Publié le par Madame Tassa

@tassadanslesmyriades

@tassadanslesmyriades

Résumé : 

Un jour, Louis, trentenaire à la vie monotone, achète un vieux téléphone dans une brocante. Une fois chez lui, alors qu’il s’amuse à le tester, Louis découvre que son nouvel appareil est en réalité une machine à téléphoner dans le passé. Grâce à celle-ci, il parvient à joindre son père, pourtant défunt depuis des années. Le téléphone pourra-t-il empêcher la disparition de ce dernier ? Un soir, Orphée décide de partir à la recherche d’Eurydice. Malheureusement, il ne connaît rien d’elle, ne sait pas du tout à quoi elle ressemble : elle est un fantasme impossible, une lumière au bout d’un couloir sans fin. Tout ce qu’il espère finalement, c’est qu’une fois dans ses bras, il trouvera enfin la paix. L’enfer d’Orphée, c’est la nuit, les soirées, l’alcool, les souvenirs. Il l’arpente, guidé par le fidèle Virgile, et dévore les cercles nocturnes les uns après les autres, remplis de nymphes et de démons : Eurydice où es-tu ? Louis et Orphée, le jour et la nuit, chacun poursuivant une chimère. Jusqu’où la folie peut-elle les conduire ? (Source : Google Books)

Aujourd'hui, je prends la plume et j'écris une chronique d'un livre que j'ai lu il y a quelques temps déjà mais je sentais que c'était aujourd'hui qu'il fallait le faire.

En effet, si j'ai choisi de lire Les Orphée d'Éric Metzger, c'est par l'intérêt du sujet du mythe d'Orphée qui m'avait amenée à prendre son livre parmi d'autres. Cette année universitaire, j'ai eu la chance de suivre le séminaire d'un musicologue, responsable de ma filière de master 2 recherche et qui m'a attribué la mention bien suite à l'écriture de mon dossier de recherche. Son cours tournait autour du mythe d'Orphée et de la figure d'Orphée dans l'opéra et plus particulièrement l'opéra de la Renaissance. Je ne suis aucunement musicienne encore moins musicologue, mais fouiller dans la littérature de l'époque au sujet d'Orphée cela a été tout aussi passionnant que le mythe faustien et la lecture de Goethe et Thomas Mann en cours de littérature et civilisation allemande, l'année précédente.

Si j'écris cette chronique, c'est pour brièvement rendre hommage à ce professeur de musicologie Xavier Bisaro, qui vient de mourir. Qu'il repose en paix.
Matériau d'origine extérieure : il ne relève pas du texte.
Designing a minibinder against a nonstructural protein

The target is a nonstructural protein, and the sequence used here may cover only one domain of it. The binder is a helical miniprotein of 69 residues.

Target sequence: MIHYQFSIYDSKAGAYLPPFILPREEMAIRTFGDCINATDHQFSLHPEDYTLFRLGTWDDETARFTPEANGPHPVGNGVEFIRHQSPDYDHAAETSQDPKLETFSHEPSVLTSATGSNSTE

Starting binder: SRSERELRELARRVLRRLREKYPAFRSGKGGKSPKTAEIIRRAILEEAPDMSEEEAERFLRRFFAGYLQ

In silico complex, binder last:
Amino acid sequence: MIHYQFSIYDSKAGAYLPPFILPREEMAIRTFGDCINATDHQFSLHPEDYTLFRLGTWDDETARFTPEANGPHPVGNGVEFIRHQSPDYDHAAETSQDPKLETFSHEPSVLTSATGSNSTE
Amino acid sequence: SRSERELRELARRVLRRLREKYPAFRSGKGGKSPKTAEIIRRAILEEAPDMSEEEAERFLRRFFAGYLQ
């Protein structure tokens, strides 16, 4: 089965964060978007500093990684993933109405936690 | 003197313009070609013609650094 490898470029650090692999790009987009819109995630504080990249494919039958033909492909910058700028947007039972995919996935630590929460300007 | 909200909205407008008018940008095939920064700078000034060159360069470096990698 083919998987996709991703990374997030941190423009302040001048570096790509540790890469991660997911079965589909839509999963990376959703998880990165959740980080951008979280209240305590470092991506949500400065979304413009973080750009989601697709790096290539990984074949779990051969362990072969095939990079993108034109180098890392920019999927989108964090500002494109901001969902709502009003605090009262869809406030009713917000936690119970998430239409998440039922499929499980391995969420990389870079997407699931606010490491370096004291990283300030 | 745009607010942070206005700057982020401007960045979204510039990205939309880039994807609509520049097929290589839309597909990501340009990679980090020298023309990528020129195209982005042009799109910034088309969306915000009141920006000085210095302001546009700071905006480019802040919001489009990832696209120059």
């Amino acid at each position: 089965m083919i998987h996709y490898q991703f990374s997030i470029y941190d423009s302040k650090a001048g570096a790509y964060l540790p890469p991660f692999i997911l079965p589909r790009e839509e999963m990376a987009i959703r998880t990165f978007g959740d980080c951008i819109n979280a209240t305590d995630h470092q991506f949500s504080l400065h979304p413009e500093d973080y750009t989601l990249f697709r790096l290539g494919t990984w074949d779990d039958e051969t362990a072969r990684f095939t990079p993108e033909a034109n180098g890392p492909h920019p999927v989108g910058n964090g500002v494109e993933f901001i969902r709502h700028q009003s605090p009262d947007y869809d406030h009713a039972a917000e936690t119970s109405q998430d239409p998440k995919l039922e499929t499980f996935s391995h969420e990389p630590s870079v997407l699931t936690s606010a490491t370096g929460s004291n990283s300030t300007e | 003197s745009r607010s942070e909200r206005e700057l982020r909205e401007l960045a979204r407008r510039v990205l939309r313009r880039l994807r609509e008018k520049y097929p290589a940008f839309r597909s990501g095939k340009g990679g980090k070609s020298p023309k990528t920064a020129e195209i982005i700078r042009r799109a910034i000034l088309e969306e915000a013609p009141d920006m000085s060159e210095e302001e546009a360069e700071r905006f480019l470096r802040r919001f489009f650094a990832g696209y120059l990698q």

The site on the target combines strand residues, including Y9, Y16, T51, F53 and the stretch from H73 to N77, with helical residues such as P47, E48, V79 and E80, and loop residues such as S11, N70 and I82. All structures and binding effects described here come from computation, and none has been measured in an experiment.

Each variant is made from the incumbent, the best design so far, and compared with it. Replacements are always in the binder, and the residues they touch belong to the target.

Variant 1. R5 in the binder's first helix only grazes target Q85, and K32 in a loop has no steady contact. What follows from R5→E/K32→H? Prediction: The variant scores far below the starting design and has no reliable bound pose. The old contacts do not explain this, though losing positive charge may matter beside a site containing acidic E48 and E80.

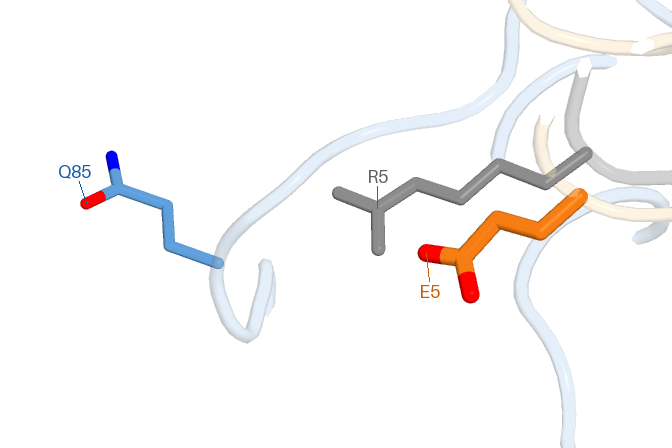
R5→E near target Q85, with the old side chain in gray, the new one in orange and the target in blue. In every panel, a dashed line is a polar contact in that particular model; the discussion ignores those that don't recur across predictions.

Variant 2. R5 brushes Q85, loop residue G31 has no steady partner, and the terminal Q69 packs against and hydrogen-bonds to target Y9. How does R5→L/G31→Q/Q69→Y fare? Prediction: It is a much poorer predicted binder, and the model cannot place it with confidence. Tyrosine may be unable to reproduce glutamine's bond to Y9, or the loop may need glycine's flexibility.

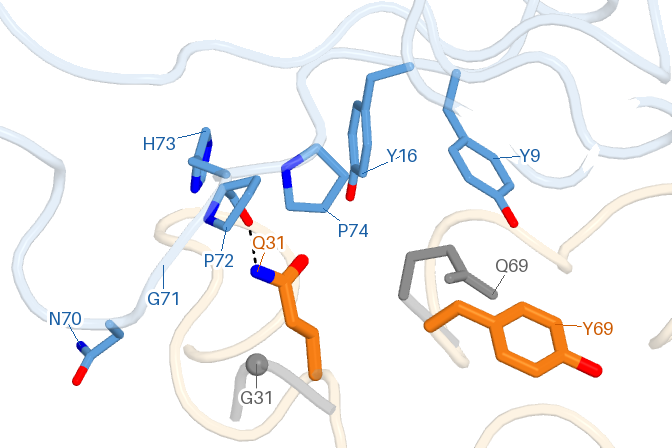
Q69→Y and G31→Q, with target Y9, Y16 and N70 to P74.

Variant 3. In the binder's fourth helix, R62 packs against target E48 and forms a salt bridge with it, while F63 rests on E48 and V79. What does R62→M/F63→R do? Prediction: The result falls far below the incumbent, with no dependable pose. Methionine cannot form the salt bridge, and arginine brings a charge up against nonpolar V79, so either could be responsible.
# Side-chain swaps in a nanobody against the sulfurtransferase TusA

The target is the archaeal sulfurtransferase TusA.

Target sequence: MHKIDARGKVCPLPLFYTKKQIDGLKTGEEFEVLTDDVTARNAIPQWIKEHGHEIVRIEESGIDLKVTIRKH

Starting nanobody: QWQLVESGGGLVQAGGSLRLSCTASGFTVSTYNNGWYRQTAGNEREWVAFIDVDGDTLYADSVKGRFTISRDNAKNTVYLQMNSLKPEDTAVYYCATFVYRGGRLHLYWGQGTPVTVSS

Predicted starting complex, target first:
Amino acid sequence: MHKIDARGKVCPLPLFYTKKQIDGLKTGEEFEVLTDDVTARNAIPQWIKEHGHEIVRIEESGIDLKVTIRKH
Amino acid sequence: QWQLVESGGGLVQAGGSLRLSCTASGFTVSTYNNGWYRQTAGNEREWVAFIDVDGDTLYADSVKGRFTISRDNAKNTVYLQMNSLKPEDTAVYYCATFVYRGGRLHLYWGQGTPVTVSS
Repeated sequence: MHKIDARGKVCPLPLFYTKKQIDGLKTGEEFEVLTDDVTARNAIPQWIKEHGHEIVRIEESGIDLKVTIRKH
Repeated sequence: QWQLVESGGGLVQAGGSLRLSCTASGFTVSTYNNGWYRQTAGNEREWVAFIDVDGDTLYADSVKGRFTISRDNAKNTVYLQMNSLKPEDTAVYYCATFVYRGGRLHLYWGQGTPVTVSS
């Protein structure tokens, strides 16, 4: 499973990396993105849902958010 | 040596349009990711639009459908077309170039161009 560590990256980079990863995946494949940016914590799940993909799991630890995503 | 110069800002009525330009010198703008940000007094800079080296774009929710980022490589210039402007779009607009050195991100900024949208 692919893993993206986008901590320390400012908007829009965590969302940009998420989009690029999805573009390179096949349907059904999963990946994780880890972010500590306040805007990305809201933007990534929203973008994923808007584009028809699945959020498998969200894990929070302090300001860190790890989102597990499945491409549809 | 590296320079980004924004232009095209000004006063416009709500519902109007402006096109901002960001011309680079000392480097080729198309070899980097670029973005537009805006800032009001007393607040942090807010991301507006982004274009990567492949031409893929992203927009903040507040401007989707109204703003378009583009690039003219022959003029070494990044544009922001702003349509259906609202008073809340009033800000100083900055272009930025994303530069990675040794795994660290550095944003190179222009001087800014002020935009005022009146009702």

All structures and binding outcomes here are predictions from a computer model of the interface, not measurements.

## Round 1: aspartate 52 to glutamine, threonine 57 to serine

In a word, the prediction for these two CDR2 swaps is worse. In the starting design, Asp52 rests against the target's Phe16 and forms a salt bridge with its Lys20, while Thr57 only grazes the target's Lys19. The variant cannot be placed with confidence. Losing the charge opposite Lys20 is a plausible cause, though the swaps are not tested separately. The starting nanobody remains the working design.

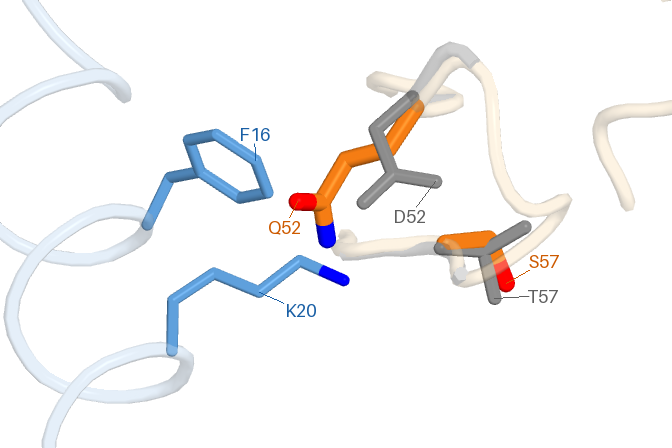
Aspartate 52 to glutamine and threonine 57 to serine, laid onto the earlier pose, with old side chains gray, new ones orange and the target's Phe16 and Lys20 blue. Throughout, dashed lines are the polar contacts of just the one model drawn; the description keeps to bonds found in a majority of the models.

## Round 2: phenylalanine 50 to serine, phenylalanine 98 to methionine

Orphée dans le livre d'Éric Metzger, n'est pas la personne que vous croyez. C'est un type plutôt normal qui vit une vie banale de type lambda. Pourtant il a chez lui le jour un téléphone étrange qui lui permet d'appeler des numéros de téléphone du passé. Et là nuit il est autre. La nuit il est Orphée et il descend dans les Enfers des boîtes de nuit et des discothèques pour draguer de la nana. Il cherche son "Eurydice". Elle pourrait bien être cette femme- là ce soir-là, être une autre un autre soir encore.

Finalement, le roman est très court. En de rapides chapitres, l'auteur alterne entre la Vie nocturne d'un Orphée noctambule qui rencontre à la fois des Cerbère, des Charon (pas des chatons) et des dieux grecs divers et variés. Ils sont vigiles, chauffeurs de taxi ou amis simplement, et il alterne avec la vie normale d'un homme qui doit faire la paix avec son passé. Avec lui-même. Et donc, avec son père. Car au bout du fil, il appelle son papa. Décédé depuis un moment. À cause d'un problème cardiaque.

Cet homme, en fait, ne serait-ce pas lui véritablement son amour à "l'Eurydice" ? N'aurait-il pas voulu descendre en enfer pour le retrouver, lui dire de revenir sur Terre et de faire attention à sa santé, de ne pas divorcer et de rester un père comme les autres ? J'ai été extrêmement touchée par les parties de ce roman, pendues au téléphone. Les dialogues étaient justes et émouvants.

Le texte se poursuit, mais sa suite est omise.